At Rensselaer Polytechnic Institute, they're thinking precisely the opposite. Rensselaer researchers report using blemished graphene paper to create easy-to-make, quick-charging lithium-ion batteries with such high power density, they would render supercapacitors unnecessary.
"Li-ion battery technology is magnificent, but truly hampered by its limited power density and its inability to quickly accept or discharge large amounts of energy. By using our defect-engineered graphene paper in the battery architecture, I think we can help overcome this limitation," Nikhil Koratkar, a professor of engineering at Rensselaer, said in a statement.
A key thing to keep in mind here is the distinction between energy density and power density. Energy density is the amount of energy stored per unit of mass; power density is the maximum amount of power that can be supplied per unit of mass.
Lithium-ion batteries are high in energy density, but low in power density. As Rensselaer notes, "This low power density is why it takes about an hour to charge your mobile phone or laptop battery, and why electric automobile engines cannot rely on batteries alone and require a supercapacitor for high-power functions such as acceleration and braking."
Some – like Musk – have imagined that improvements in the energy density of the faster charging and discharging supercapacitors – potential improvements like using spongy carbon — could minimize the role of batteries. After all, if supercapacitors had high energy density to go along with their power density, what would be the point of batteries? The far superior cycle life alone would make them a winner.
But by using doctored graphene paper, the Rensselaer team says, the battery part of the puzzle might win out. After all, the researchers say, anodes using their graphene material result in charging and discharging that's 10 times faster than the conventional graphite anodes used in today's li-ion batteries.
Ironically, it took damaging the graphene paper to make this work.

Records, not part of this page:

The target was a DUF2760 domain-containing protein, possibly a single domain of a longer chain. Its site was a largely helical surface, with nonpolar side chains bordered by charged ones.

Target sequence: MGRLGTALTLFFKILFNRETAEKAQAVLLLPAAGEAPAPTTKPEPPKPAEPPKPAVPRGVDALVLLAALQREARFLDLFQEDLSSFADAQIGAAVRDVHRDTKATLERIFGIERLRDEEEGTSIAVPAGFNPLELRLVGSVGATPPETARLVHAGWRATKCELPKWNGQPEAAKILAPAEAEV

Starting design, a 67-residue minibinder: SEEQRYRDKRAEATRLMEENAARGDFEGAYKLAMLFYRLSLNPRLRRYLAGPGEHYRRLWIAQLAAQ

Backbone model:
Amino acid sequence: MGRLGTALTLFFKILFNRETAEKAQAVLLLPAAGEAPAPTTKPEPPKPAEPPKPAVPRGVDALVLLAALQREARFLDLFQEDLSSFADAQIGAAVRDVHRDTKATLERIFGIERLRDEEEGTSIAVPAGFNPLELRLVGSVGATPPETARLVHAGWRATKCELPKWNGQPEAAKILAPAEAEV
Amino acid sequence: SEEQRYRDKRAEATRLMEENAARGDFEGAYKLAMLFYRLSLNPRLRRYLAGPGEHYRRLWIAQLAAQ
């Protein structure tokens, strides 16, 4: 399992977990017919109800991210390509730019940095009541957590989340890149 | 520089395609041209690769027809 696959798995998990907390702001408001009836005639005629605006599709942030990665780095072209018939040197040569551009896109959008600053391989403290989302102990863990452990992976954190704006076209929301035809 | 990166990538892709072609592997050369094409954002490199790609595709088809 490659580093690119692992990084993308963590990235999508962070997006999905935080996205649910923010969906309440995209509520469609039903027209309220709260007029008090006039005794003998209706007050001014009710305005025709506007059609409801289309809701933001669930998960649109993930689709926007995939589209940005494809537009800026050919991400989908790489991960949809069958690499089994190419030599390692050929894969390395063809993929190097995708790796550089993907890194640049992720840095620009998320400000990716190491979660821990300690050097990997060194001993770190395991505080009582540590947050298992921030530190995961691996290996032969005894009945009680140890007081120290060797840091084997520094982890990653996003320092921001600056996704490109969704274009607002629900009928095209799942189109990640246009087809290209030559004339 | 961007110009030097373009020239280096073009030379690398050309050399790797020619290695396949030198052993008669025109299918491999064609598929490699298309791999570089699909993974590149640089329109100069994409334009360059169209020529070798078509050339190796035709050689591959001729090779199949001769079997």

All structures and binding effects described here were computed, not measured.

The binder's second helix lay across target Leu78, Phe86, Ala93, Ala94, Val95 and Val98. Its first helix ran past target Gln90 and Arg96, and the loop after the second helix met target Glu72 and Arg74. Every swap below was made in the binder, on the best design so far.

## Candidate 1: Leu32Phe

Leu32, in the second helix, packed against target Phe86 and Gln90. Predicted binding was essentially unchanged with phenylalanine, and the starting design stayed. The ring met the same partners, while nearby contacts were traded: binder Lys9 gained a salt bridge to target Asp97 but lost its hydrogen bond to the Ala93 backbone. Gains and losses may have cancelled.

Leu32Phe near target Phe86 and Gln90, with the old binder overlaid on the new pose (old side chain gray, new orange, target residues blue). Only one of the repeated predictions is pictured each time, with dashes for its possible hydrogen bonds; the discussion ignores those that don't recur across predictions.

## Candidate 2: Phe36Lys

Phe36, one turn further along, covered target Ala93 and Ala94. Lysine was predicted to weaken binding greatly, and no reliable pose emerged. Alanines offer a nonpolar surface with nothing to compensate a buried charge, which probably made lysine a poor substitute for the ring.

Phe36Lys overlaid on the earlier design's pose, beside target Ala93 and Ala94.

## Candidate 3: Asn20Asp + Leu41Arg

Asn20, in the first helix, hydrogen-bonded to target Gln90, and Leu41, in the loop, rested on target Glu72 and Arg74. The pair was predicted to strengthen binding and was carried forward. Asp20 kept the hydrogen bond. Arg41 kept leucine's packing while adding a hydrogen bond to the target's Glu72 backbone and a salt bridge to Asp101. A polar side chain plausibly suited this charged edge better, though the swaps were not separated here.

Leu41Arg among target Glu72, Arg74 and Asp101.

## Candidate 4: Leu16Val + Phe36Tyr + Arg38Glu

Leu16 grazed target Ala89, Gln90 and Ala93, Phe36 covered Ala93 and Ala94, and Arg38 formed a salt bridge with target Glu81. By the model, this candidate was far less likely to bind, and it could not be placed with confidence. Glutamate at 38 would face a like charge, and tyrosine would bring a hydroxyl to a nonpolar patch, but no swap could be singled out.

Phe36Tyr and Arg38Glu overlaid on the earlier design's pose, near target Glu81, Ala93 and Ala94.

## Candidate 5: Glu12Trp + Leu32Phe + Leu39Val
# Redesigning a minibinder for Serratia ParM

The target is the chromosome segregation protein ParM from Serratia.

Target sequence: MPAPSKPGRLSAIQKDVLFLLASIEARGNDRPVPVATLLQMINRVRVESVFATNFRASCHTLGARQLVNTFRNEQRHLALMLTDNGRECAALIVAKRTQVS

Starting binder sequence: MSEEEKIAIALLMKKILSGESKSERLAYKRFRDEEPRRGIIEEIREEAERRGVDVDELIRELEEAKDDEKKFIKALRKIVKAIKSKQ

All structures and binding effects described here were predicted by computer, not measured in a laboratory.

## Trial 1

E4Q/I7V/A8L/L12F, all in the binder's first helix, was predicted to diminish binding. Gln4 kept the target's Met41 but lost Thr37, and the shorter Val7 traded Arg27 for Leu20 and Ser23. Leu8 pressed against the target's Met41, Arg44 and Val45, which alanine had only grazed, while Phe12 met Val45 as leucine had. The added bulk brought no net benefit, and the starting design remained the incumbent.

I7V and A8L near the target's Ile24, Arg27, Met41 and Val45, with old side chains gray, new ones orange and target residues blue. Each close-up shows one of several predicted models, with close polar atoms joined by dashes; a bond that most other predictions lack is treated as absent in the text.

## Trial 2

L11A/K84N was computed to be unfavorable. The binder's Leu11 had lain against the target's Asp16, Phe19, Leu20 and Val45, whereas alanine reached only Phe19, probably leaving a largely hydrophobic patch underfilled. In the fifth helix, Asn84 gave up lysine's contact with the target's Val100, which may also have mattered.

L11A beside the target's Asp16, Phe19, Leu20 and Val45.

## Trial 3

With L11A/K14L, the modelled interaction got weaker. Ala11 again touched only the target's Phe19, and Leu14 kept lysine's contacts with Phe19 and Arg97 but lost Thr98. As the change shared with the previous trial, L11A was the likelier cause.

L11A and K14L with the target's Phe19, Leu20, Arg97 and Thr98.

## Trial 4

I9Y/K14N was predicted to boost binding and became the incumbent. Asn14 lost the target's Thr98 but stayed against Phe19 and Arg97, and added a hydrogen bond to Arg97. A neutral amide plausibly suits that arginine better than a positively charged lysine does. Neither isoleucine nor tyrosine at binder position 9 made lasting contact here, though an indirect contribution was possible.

The scientists did this by exposing the paper to either a laser or "a simple flash from a digital camera" (really!), and in both cases "mini-explosions" from the heat left the graphene "pockmarked with countless cracks, pores, voids and other blemishes."
The result was that when used as the anode material for the lithium-ion battery, instead of having to work their way across the length of the layers of graphene to enter or exit the battery's anode from the edges, "the ions now used the cracks and pores as shortcuts to move quickly into or out of the graphene—greatly increasing the battery's overall power density."
Koratkar sounds extremely optimistic about the possibility of this technique making its way from his lab to industrial use.
"We believe this discovery is ripe for commercialization, and can make a significant impact on the development of new batteries and electrical systems for electric automobiles and portable electronics applications," he said.
The university said the researchers have filed for patent protection for their discovery. Meanwhile, they'll now go to work on pairing the graphene anode material with a high-power cathode material to construct a full battery.